**Task input:**
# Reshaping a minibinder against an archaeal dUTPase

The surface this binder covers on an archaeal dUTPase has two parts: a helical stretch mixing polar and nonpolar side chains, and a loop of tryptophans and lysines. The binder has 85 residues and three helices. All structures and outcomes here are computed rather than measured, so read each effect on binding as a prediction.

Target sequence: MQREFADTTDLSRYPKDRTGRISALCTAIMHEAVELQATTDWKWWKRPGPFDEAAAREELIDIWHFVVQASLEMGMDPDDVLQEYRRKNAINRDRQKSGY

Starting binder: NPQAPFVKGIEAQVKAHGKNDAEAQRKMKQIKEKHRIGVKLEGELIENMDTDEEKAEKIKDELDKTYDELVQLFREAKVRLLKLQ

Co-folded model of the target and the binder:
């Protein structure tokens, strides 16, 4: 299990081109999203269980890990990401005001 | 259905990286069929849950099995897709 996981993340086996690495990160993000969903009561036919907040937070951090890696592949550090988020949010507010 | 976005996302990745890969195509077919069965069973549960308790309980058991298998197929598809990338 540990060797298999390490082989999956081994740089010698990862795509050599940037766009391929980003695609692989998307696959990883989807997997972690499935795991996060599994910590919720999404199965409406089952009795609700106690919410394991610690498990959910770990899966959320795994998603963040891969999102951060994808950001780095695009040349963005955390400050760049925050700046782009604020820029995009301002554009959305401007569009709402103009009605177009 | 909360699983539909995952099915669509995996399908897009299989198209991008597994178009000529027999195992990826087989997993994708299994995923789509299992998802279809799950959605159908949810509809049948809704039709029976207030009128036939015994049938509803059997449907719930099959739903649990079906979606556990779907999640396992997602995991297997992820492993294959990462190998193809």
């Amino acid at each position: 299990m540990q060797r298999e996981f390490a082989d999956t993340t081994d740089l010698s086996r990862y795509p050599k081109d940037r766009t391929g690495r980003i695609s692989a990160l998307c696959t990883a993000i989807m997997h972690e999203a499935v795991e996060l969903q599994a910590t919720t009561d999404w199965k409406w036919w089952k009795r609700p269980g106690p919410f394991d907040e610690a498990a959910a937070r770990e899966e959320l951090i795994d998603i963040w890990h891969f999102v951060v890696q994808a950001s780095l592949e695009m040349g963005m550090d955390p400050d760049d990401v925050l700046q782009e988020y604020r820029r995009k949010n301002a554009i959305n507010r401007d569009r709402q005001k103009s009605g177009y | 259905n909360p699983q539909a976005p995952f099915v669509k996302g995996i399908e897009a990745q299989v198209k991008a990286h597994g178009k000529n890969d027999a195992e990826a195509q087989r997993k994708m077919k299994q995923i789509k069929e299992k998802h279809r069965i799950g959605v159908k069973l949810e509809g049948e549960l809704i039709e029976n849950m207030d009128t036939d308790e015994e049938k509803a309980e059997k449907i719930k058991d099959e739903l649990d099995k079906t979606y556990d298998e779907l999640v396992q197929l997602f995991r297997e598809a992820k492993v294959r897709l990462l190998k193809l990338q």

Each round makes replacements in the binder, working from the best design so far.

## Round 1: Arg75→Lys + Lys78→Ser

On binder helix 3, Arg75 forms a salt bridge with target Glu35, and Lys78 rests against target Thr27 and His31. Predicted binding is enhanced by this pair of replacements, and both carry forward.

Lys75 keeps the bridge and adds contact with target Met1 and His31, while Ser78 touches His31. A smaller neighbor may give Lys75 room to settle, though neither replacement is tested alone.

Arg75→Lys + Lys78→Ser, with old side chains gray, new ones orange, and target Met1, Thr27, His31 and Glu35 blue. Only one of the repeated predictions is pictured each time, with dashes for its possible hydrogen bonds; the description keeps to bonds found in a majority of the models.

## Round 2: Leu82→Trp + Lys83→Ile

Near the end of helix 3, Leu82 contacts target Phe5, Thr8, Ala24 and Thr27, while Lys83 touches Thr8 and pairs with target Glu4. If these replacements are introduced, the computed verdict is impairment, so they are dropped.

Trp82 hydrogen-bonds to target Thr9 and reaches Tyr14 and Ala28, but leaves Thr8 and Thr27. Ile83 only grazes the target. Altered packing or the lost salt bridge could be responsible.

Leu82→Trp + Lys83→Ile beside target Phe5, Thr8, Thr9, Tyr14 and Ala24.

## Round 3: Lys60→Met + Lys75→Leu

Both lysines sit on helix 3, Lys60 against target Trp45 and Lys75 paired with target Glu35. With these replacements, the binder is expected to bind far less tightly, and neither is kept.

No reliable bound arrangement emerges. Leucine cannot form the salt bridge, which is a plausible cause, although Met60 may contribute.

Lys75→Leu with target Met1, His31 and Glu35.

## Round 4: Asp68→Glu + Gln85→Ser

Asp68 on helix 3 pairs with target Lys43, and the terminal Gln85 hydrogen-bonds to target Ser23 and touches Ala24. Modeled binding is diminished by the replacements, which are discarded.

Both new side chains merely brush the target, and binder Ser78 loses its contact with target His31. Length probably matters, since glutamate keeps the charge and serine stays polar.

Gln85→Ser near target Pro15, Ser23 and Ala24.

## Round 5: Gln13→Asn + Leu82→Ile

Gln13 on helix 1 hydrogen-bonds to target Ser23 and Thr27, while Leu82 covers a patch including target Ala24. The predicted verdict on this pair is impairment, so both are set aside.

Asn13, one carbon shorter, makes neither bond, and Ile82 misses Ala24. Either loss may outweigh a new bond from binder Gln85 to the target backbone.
==
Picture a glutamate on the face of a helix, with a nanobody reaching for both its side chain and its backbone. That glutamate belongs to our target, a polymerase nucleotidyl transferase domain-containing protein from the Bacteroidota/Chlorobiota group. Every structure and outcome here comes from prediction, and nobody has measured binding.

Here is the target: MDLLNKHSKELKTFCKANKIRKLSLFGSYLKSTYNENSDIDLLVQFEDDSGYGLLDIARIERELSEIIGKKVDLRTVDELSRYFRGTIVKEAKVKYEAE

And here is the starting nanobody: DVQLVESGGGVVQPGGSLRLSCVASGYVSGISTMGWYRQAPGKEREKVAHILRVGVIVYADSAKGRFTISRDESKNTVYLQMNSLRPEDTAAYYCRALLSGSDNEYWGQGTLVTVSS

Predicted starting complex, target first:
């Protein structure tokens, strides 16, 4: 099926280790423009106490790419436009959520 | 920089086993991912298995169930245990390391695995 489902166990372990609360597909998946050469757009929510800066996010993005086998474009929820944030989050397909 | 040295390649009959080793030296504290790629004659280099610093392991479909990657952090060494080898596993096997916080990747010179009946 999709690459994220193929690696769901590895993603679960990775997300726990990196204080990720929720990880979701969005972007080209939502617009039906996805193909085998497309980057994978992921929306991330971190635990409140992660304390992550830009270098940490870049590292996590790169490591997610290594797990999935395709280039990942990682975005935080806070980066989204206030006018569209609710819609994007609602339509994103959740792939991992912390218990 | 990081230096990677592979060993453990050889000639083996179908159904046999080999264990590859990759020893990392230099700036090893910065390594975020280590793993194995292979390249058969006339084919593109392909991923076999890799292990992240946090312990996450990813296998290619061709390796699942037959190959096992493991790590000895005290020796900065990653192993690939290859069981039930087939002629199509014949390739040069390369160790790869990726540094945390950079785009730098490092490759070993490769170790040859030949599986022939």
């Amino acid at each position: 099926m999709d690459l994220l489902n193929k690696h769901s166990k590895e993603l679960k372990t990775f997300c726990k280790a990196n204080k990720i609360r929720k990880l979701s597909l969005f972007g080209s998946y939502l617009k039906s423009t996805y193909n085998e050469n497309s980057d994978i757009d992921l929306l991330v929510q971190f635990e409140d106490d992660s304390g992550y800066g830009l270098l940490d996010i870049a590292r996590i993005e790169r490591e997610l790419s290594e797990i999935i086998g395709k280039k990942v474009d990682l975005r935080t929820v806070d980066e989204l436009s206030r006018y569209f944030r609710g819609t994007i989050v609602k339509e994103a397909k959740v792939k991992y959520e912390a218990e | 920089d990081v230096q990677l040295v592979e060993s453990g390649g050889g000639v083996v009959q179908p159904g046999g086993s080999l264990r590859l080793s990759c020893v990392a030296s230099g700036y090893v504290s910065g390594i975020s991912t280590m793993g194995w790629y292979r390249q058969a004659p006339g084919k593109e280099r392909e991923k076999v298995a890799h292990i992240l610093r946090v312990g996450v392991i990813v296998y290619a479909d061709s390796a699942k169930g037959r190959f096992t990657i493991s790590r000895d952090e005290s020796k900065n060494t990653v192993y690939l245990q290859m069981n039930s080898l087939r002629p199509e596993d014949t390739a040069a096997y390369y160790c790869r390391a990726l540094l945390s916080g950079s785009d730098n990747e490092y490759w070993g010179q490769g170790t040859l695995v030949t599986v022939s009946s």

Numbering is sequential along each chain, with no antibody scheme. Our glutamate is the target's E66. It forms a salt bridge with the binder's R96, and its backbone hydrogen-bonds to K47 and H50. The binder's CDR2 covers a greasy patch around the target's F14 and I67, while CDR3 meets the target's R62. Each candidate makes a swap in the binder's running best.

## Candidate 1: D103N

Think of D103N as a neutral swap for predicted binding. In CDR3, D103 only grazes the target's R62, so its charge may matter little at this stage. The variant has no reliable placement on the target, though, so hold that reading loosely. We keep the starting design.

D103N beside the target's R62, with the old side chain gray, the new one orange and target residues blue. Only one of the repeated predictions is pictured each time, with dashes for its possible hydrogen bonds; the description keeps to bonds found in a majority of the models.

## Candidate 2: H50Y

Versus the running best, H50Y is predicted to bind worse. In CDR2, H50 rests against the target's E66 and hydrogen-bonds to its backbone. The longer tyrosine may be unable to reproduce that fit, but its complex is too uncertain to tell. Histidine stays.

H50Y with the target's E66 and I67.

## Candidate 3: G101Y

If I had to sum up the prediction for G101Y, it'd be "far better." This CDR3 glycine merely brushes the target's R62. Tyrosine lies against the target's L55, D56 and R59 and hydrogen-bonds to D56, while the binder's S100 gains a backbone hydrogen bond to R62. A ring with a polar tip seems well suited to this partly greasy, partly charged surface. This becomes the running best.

**Brief:** Word for word, restate the lines above from the line containing "Think of D103N" through the line containing "If I had to", with both included and nothing else.

**Written response:**
Think of D103N as a neutral swap for predicted binding. In CDR3, D103 only grazes the target's R62, so its charge may matter little at this stage. The variant has no reliable placement on the target, though, so hold that reading loosely. We keep the starting design.

D103N beside the target's R62, with the old side chain gray, the new one orange and target residues blue. Only one of the repeated predictions is pictured each time, with dashes for its possible hydrogen bonds; the description keeps to bonds found in a majority of the models.

## Candidate 2: H50Y

Versus the running best, H50Y is predicted to bind worse. In CDR2, H50 rests against the target's E66 and hydrogen-bonds to its backbone. The longer tyrosine may be unable to reproduce that fit, but its complex is too uncertain to tell. Histidine stays.

H50Y with the target's E66 and I67.

## Candidate 3: G101Y

If I had to sum up the prediction for G101Y, it'd be "far better." This CDR3 glycine merely brushes the target's R62. Tyrosine lies against the target's L55, D56 and R59 and hydrogen-bonds to D56, while the binder's S100 gains a backbone hydrogen bond to R62. A ring with a polar tip seems well suited to this partly greasy, partly charged surface. This becomes the running best.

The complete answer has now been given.